Customer[1] to Customer (C2C) marketing, a business model that encourages trade among private individuals, has thrived with the emergence of the internet[2]. This marketing approach has evolved from conventional platforms such as newspaper classifieds and auctions. Websites like eBay have been instrumental in proliferating C2C transactions globally, making profit through listing and transaction fees. The items exchanged in C2C transactions are typically varied and pre-owned, with sellers often seeking immediate profits. Despite its benefits, such as direct interaction between buyers and sellers, it also presents challenges like online fraud and the risk of identity theft. The influence of C2C marketing is evident in the transformation of traditional retail and the ascendancy of e-commerce platforms.

Terms definitions
1. Customer ( Customer ) The main keyword in this text is 'customer.' A customer refers to a person or entity that acquires goods or services from a company.
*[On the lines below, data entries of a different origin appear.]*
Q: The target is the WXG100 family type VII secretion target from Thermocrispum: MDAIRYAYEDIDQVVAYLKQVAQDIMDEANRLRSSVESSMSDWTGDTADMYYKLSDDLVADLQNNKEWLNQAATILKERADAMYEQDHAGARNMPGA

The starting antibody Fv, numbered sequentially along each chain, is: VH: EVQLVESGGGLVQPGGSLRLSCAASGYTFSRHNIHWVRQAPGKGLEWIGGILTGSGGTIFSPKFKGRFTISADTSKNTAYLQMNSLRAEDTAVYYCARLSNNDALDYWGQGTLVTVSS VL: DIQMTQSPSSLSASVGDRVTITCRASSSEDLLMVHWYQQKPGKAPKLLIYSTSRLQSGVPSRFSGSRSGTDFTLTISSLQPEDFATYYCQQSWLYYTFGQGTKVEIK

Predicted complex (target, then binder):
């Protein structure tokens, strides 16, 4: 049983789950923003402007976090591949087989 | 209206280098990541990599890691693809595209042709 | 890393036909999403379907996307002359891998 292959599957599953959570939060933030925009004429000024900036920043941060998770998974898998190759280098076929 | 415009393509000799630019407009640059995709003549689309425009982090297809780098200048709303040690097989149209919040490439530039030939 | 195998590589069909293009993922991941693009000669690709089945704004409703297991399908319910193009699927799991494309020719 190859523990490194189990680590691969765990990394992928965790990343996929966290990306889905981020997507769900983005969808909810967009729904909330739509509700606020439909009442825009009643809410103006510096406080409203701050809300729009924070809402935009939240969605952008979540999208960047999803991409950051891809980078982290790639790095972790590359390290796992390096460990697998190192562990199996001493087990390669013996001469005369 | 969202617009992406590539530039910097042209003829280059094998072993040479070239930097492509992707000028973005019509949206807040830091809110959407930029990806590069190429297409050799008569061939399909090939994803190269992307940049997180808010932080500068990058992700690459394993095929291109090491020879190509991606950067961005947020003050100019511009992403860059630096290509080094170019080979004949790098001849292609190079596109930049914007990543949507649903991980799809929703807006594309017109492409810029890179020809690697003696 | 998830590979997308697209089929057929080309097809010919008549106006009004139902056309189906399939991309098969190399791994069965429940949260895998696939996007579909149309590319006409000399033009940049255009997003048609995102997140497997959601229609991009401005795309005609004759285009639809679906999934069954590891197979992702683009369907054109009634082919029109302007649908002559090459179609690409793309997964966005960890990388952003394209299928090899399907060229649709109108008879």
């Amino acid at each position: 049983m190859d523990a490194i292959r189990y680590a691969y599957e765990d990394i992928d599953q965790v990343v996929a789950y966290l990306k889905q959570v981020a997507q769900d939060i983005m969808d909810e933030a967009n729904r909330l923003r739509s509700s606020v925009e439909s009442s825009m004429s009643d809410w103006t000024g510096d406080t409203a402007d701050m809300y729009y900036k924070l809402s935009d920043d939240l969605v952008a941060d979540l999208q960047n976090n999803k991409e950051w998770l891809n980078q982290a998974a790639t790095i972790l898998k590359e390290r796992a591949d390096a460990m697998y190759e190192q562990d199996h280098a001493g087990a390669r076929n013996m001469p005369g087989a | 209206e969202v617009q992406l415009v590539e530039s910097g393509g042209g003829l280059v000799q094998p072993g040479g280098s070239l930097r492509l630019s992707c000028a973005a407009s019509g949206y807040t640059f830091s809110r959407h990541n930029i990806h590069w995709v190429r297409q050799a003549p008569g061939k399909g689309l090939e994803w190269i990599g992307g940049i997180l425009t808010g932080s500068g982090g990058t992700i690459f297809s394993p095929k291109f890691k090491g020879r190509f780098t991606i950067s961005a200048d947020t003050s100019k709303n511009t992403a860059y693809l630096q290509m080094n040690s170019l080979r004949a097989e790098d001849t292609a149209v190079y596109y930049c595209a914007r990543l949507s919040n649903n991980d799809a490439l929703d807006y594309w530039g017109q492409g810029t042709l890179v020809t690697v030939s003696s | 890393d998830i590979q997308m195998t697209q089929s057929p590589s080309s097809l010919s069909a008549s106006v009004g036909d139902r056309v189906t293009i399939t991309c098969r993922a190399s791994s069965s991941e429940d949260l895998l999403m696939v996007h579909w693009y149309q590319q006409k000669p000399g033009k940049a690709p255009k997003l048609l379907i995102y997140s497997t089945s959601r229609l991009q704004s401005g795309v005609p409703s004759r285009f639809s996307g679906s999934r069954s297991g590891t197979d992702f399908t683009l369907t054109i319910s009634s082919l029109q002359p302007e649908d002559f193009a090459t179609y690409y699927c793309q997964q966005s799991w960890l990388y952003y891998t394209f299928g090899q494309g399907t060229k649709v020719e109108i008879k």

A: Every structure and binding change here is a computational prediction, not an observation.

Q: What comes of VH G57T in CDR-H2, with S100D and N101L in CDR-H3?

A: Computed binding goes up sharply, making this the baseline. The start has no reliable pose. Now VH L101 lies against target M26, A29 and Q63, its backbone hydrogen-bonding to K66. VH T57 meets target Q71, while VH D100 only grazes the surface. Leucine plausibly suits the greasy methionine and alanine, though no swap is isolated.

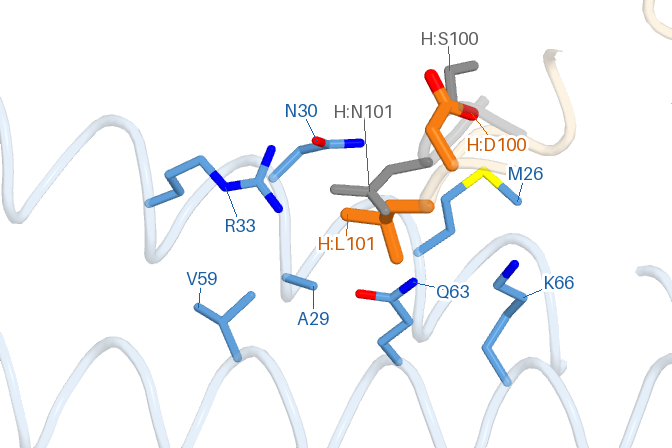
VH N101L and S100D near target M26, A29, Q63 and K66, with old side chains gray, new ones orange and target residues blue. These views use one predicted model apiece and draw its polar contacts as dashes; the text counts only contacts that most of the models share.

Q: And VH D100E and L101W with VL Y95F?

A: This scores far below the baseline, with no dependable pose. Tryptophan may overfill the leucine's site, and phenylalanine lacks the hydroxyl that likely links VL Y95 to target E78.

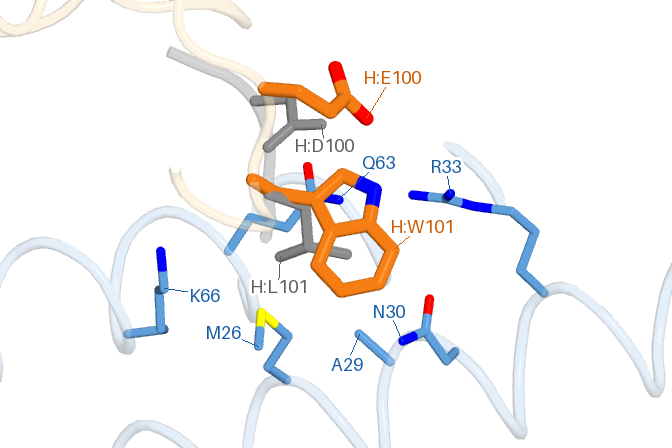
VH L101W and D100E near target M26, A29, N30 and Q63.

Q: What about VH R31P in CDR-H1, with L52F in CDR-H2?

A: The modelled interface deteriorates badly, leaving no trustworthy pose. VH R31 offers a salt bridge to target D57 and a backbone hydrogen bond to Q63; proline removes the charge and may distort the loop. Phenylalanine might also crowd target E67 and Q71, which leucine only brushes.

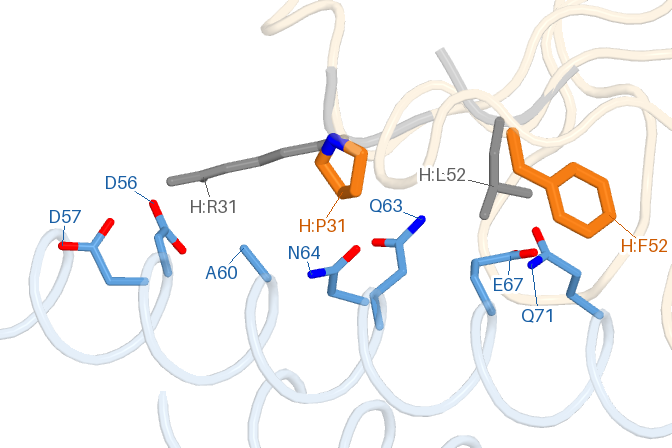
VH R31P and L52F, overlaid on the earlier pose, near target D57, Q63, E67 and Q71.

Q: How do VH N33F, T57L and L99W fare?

They play a vital role in the business environment, establishing connections with companies via transactions. Customers may also be referred to as 'clients,' particularly when they obtain customized advice or solutions from a company. The term 'client' is derived from Latin, suggesting a tendency to lean or bend towards a company. Customers come in various forms - from final customers who directly purchase products or services, to industrial customers who integrate these products or services into their own offerings. These customers can hold different positions in relation to the business, such as being employers in construction endeavors. Companies often divide their customers into distinct groups, like business owners or final users, to better comprehend and cater to them. The comprehension and handling of customer relationships is a crucial field of research and application in business.
2. internet. The Internet, a global network of interconnected computer systems, utilizes standardized communication protocols, predominantly TCP/IP, to connect devices across the globe. The term 'Internet' has its roots in the 1849 term 'internetted' and was later adopted by the US War Department in 1945. The inception of the Internet can be traced back to the 1960s when computer scientists developed time-sharing systems, which eventually led to the creation of ARPANET in 1969. The Internet operates autonomously, without any central control, and the Internet Corporation for Assigned Names and Numbers (ICANN) manages its primary name spaces. It has revolutionized traditional communication methods and has seen an exponential growth, with the number of internet users growing by 20% to 50% every year. In 2019, more than half of the global population was using the Internet. The Internet protocol suite, comprising TCP/IP and four conceptual layers, directs internet packets to their intended destinations. Fundamental services such as email and Internet telephony function on the Internet. The World Wide Web, an extensive network of interconnected documents, serves as a crucial element of the Internet.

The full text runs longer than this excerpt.